Your assignment |
Starting with the line that contains "Every structure and" and stopping after the line that contains "Problem: Weaker or", return each line below exactly as written, with no others.

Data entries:
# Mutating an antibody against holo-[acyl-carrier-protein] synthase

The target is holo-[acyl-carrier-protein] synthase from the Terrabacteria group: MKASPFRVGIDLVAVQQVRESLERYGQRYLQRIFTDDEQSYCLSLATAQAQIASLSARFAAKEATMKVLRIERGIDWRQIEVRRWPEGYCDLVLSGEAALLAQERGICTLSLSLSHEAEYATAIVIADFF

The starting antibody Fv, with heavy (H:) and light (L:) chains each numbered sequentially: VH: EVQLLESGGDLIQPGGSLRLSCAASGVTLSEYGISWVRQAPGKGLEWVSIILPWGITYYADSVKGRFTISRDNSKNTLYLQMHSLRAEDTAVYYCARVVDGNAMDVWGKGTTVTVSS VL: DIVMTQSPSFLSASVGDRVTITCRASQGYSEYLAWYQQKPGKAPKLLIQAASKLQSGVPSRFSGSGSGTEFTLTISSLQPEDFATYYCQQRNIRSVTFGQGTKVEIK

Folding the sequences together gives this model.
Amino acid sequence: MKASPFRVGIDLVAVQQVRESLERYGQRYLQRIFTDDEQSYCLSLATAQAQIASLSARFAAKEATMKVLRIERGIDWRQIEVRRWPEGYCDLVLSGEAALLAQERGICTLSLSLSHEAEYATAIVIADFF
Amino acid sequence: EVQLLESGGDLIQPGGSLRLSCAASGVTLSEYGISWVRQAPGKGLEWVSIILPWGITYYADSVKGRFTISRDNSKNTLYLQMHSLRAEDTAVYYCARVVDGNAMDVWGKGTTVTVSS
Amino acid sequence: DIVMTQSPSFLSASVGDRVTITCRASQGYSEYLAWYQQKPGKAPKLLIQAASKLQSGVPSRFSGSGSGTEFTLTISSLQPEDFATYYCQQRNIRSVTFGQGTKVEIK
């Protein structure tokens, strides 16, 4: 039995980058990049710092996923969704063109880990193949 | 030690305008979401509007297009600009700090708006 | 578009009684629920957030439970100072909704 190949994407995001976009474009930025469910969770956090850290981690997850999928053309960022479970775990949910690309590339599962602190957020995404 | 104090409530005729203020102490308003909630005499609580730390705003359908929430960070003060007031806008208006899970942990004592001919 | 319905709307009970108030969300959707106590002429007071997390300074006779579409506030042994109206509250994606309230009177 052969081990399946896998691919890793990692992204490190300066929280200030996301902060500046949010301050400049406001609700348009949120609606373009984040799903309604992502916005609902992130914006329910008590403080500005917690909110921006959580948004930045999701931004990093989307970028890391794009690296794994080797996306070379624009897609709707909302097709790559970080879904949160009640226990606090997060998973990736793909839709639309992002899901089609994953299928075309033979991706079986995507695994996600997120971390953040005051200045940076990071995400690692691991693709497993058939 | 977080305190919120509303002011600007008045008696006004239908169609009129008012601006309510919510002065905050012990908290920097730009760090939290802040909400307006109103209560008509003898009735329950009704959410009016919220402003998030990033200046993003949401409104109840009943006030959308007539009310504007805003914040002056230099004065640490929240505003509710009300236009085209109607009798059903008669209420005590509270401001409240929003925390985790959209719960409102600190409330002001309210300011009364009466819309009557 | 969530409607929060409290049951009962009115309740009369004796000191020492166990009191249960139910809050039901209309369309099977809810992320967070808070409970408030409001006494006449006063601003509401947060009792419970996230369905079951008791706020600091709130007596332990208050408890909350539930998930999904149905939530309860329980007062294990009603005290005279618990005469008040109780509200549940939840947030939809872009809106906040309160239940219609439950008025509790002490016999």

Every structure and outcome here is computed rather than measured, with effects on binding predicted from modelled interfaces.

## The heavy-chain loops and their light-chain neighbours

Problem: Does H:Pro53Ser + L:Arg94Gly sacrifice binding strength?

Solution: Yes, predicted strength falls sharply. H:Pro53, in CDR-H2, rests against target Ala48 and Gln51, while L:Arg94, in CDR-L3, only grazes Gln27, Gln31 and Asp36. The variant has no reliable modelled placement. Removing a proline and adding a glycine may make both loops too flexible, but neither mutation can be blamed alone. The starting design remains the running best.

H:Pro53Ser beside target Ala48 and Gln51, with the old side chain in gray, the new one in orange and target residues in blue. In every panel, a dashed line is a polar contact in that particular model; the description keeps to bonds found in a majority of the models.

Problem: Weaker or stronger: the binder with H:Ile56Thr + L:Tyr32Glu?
==
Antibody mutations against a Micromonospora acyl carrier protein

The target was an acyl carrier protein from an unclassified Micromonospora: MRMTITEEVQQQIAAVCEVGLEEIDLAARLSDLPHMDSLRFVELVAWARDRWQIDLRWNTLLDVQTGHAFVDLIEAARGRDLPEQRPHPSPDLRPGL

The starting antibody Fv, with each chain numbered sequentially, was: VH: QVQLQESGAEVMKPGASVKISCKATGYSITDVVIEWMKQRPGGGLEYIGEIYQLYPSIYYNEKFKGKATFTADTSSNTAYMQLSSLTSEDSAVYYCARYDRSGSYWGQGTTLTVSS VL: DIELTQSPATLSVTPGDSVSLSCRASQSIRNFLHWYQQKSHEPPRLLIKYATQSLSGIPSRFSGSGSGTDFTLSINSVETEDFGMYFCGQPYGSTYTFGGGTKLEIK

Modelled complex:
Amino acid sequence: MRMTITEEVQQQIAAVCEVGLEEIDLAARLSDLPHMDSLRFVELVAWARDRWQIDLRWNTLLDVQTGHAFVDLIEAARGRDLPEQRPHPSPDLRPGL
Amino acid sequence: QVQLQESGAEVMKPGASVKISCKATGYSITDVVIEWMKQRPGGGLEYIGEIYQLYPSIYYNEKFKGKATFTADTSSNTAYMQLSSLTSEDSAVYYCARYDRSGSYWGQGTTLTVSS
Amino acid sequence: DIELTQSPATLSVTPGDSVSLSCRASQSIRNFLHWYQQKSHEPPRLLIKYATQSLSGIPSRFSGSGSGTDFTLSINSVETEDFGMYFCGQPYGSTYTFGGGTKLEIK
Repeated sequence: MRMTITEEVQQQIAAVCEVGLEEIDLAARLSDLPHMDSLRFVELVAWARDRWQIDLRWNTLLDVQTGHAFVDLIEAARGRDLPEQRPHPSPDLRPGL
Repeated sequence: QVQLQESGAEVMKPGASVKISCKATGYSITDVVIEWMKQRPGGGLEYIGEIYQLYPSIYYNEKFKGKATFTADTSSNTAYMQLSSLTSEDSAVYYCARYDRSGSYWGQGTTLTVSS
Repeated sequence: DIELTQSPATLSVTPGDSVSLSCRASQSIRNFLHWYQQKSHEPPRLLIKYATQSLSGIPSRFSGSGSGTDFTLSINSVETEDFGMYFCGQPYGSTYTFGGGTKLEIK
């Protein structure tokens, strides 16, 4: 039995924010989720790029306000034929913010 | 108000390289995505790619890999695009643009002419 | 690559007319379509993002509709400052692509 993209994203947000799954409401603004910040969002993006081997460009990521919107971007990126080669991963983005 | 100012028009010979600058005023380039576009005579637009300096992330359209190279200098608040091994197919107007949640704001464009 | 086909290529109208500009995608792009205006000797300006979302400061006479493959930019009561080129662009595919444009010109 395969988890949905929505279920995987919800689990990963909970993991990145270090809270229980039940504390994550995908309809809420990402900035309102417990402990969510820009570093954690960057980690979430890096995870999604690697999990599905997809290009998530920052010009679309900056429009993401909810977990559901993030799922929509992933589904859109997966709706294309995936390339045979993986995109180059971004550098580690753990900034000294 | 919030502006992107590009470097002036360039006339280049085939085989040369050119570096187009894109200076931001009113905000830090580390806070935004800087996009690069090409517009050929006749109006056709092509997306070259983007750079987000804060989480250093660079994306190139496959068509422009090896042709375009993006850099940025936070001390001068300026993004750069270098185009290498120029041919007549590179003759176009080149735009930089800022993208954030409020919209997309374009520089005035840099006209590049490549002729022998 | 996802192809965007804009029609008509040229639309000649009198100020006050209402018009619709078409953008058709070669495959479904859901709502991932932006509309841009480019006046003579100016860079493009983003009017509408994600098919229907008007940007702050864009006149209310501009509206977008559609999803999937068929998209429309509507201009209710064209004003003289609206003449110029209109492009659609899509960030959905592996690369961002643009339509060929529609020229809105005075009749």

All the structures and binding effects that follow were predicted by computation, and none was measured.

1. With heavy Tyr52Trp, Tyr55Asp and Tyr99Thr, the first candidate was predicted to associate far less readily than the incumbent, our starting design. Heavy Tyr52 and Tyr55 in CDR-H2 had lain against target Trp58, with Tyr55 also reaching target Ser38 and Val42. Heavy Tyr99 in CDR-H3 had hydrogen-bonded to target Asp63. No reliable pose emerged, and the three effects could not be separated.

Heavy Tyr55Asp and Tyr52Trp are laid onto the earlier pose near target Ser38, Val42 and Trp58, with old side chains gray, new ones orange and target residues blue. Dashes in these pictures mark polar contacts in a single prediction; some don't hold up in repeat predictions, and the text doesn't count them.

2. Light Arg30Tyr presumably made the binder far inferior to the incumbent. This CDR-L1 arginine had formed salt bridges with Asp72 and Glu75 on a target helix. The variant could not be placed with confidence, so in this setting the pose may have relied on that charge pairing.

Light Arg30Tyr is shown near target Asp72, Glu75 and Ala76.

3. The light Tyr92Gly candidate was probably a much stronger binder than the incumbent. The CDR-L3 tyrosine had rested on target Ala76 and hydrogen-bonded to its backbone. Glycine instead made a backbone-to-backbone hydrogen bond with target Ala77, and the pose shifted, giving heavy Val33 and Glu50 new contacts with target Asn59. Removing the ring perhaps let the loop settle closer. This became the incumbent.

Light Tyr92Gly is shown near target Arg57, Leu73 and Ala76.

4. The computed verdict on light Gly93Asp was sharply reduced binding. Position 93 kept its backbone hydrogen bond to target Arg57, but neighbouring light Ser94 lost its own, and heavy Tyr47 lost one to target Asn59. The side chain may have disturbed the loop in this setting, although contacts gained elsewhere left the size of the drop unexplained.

Exercise answer |
Every structure and outcome here is computed rather than measured, with effects on binding predicted from modelled interfaces.

## The heavy-chain loops and their light-chain neighbours

Problem: Does H:Pro53Ser + L:Arg94Gly sacrifice binding strength?

Solution: Yes, predicted strength falls sharply. H:Pro53, in CDR-H2, rests against target Ala48 and Gln51, while L:Arg94, in CDR-L3, only grazes Gln27, Gln31 and Asp36. The variant has no reliable modelled placement. Removing a proline and adding a glycine may make both loops too flexible, but neither mutation can be blamed alone. The starting design remains the running best.

H:Pro53Ser beside target Ala48 and Gln51, with the old side chain in gray, the new one in orange and target residues in blue. In every panel, a dashed line is a polar contact in that particular model; the description keeps to bonds found in a majority of the models.

Problem: Weaker or stronger: the binder with H:Ile56Thr + L:Tyr32Glu?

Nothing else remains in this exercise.